INSTRUCTIONS TO FOLLOW. Here is the task for the listing below: output exactly the lines from the one containing "I46->W was best" through the one containing "I46->W near target V105 and F108.", and leave out the pictures.

DATASET.
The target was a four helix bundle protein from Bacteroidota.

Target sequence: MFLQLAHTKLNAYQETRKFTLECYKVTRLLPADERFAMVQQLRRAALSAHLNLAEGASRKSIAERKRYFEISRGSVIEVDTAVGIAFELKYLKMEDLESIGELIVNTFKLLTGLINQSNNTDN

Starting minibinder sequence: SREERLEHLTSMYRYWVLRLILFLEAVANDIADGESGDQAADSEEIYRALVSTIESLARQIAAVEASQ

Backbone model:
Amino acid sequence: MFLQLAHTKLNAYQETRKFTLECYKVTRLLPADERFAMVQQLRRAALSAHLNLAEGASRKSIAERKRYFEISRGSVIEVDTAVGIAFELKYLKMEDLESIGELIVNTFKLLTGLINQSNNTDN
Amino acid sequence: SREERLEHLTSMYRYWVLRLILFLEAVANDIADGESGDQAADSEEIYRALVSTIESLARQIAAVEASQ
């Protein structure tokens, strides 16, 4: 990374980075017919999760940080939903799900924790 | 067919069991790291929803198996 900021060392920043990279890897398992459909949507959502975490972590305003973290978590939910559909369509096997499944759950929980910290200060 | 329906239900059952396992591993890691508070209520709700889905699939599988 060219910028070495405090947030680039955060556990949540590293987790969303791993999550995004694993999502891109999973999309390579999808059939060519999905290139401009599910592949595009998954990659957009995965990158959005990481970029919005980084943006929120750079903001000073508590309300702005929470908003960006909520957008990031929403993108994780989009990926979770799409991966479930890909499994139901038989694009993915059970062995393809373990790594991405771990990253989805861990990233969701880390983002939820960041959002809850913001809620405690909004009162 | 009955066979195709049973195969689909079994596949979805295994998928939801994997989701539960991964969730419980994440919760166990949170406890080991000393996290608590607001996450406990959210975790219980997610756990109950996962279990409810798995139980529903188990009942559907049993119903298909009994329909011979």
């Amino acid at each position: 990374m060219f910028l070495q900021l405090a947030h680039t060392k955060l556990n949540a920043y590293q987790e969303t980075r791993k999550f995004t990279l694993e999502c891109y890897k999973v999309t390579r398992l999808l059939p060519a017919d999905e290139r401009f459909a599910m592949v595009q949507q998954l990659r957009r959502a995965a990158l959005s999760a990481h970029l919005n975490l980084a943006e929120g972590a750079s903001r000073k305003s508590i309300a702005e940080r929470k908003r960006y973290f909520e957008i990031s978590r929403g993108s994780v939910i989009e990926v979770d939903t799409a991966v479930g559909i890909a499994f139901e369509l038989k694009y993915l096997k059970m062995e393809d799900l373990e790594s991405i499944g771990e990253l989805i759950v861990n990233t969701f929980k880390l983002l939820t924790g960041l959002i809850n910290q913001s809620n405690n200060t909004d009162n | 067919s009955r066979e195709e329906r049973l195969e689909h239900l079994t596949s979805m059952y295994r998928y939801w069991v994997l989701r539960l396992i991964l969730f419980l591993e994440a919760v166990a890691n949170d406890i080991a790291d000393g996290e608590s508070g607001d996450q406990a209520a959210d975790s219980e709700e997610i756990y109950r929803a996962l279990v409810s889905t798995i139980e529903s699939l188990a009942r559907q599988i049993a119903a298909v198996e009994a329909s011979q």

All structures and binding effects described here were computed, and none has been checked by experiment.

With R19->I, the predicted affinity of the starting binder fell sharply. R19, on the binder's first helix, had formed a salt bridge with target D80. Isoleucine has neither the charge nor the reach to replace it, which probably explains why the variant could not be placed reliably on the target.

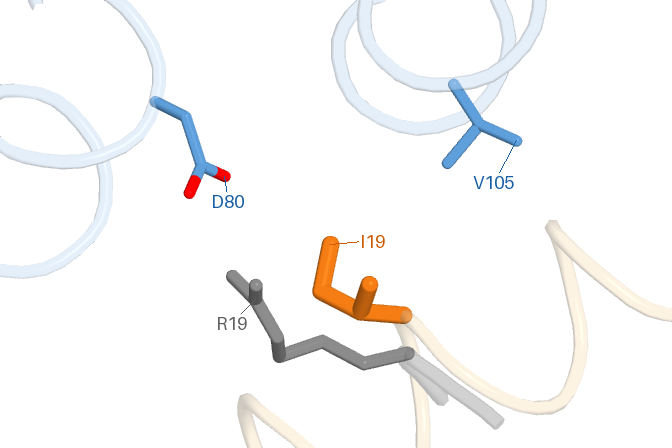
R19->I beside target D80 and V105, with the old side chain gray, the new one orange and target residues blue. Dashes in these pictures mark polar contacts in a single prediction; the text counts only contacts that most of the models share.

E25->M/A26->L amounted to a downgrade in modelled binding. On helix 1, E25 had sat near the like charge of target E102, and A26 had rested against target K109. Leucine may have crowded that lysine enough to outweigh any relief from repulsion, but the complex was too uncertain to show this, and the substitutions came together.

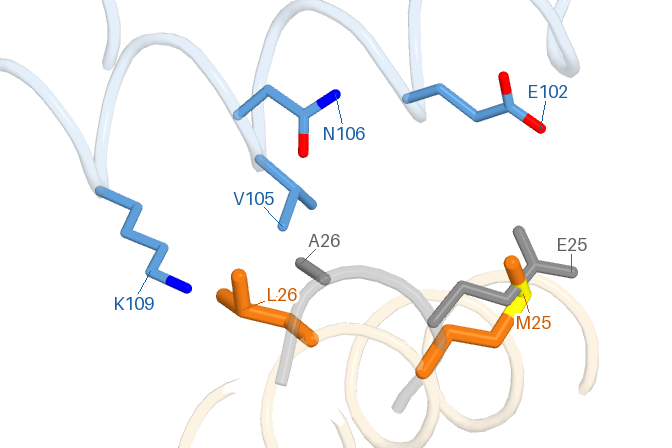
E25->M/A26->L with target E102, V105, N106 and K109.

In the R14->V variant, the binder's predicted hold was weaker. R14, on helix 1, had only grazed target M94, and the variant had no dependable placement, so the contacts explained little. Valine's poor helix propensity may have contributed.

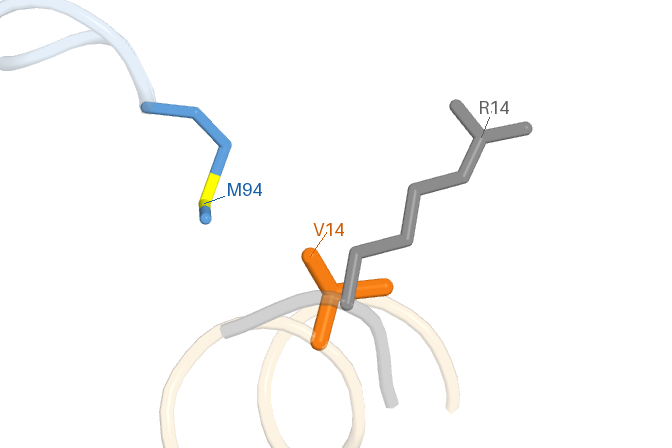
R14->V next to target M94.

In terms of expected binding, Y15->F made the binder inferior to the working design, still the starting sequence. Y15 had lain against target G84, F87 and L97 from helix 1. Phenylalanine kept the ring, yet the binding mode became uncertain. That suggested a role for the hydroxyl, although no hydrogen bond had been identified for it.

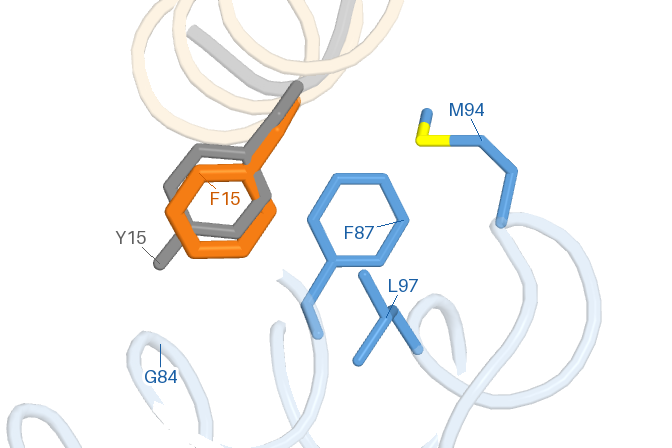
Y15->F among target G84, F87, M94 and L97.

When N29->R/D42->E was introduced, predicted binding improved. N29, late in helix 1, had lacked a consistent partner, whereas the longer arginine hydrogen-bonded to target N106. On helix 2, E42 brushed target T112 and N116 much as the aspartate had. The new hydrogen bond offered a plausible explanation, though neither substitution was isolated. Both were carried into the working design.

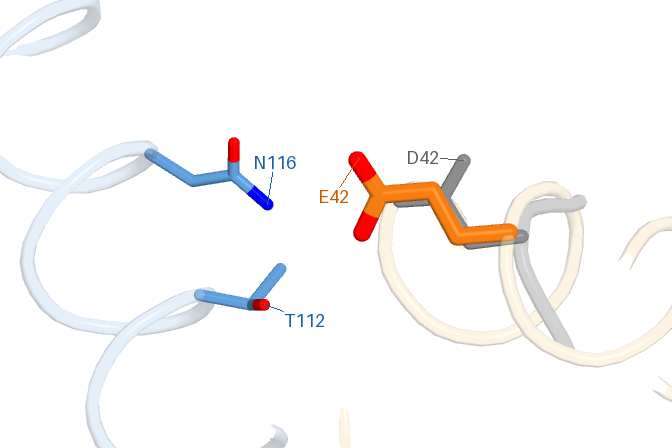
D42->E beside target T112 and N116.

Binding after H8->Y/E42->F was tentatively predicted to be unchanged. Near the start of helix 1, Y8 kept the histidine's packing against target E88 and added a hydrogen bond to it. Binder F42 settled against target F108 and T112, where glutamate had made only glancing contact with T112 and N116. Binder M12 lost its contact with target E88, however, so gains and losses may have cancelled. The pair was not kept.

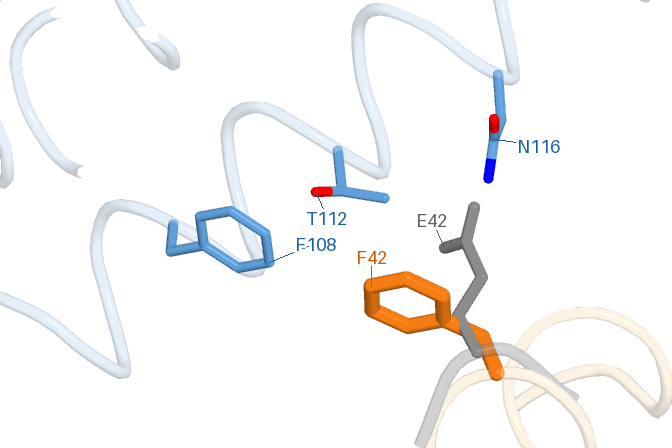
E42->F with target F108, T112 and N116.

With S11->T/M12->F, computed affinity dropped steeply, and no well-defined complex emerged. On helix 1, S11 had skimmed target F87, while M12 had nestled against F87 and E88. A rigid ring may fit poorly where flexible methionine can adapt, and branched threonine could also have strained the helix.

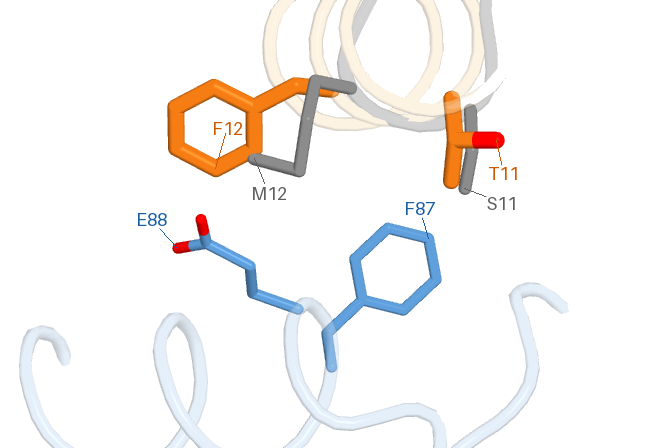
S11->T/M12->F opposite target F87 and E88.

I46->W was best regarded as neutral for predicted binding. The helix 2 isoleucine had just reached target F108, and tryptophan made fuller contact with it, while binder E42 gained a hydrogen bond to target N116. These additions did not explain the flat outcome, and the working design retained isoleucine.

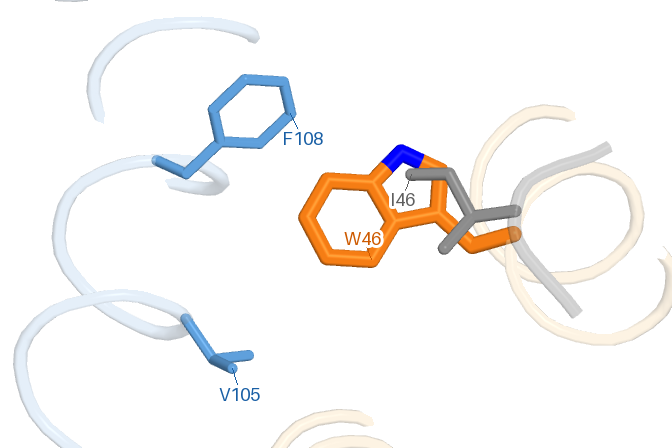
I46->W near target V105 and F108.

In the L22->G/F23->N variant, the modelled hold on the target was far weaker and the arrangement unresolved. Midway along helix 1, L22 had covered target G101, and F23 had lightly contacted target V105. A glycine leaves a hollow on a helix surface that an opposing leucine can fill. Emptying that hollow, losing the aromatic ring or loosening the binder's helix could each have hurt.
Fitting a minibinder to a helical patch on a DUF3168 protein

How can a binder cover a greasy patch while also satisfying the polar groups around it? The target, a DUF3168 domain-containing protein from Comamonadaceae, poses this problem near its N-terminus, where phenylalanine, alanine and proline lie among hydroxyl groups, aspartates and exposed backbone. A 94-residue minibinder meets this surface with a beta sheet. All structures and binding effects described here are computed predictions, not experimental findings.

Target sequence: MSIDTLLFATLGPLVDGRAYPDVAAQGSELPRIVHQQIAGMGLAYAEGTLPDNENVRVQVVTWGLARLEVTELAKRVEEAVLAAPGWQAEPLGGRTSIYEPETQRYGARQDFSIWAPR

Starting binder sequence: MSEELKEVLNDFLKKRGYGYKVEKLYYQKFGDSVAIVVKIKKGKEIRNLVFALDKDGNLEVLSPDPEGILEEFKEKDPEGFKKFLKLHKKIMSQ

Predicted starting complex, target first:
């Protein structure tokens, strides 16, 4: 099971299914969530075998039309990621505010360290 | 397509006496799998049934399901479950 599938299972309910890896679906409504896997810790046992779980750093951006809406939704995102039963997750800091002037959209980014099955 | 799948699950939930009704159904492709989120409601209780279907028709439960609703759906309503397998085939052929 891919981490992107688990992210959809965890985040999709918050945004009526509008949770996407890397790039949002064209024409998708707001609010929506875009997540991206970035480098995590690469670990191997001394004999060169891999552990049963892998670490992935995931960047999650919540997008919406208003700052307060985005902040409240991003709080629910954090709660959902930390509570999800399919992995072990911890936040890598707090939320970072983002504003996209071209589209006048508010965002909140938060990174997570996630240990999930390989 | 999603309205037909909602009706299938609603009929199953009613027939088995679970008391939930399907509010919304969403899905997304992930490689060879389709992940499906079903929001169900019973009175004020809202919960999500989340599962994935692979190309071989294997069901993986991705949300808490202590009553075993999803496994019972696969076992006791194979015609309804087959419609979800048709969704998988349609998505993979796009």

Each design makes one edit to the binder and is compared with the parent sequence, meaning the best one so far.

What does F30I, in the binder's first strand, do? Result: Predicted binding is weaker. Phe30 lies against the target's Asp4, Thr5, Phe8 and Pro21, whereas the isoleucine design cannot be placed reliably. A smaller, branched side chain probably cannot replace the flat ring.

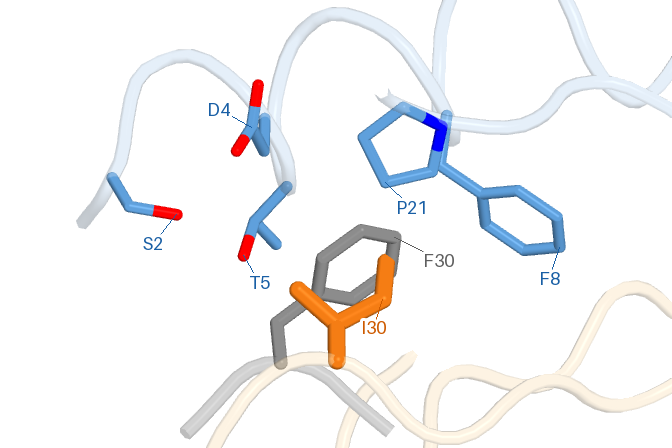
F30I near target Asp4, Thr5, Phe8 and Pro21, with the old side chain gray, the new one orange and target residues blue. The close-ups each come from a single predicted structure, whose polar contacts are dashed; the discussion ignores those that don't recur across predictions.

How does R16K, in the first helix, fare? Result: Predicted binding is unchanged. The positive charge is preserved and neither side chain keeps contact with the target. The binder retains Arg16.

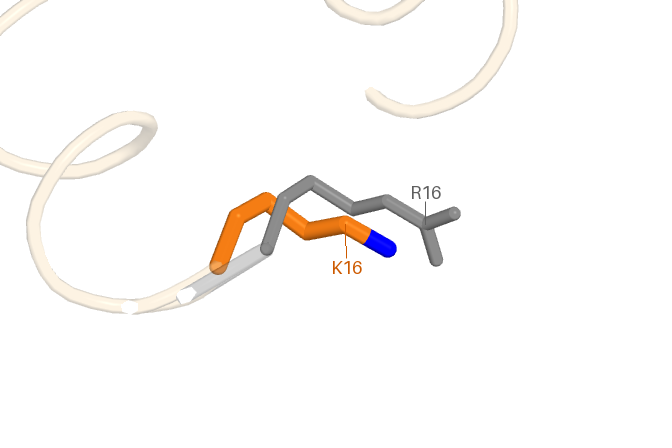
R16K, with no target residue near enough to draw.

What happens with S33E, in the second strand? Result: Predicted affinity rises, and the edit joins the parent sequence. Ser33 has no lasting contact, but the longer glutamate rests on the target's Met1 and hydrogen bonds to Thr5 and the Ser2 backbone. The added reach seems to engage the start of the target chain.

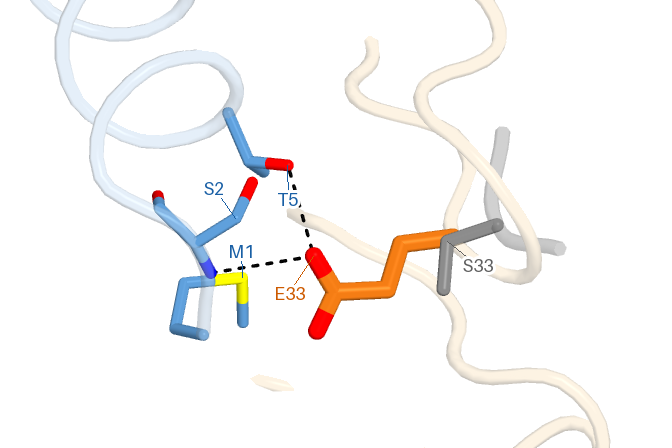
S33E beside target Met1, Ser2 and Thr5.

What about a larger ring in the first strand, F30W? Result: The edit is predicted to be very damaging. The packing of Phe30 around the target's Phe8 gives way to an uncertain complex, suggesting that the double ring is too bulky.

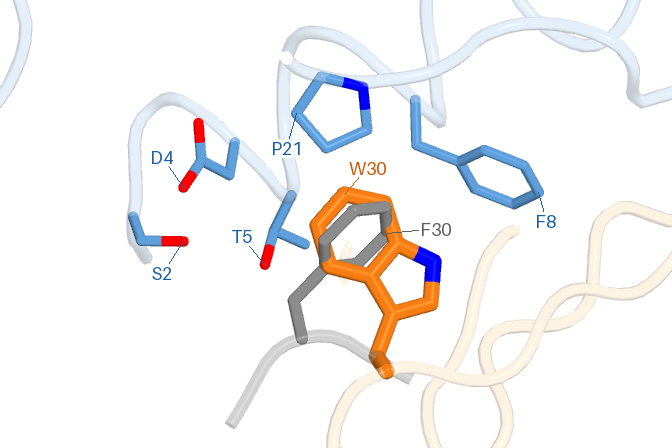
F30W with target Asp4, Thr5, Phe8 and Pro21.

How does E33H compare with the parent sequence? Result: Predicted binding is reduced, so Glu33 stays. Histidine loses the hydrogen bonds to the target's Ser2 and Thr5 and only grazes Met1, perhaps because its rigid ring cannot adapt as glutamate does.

RESULT FOR THIS TASK.
I46->W was best regarded as neutral for predicted binding. The helix 2 isoleucine had just reached target F108, and tryptophan made fuller contact with it, while binder E42 gained a hydrogen bond to target N116. These additions did not explain the flat outcome, and the working design retained isoleucine.

I46->W near target V105 and F108.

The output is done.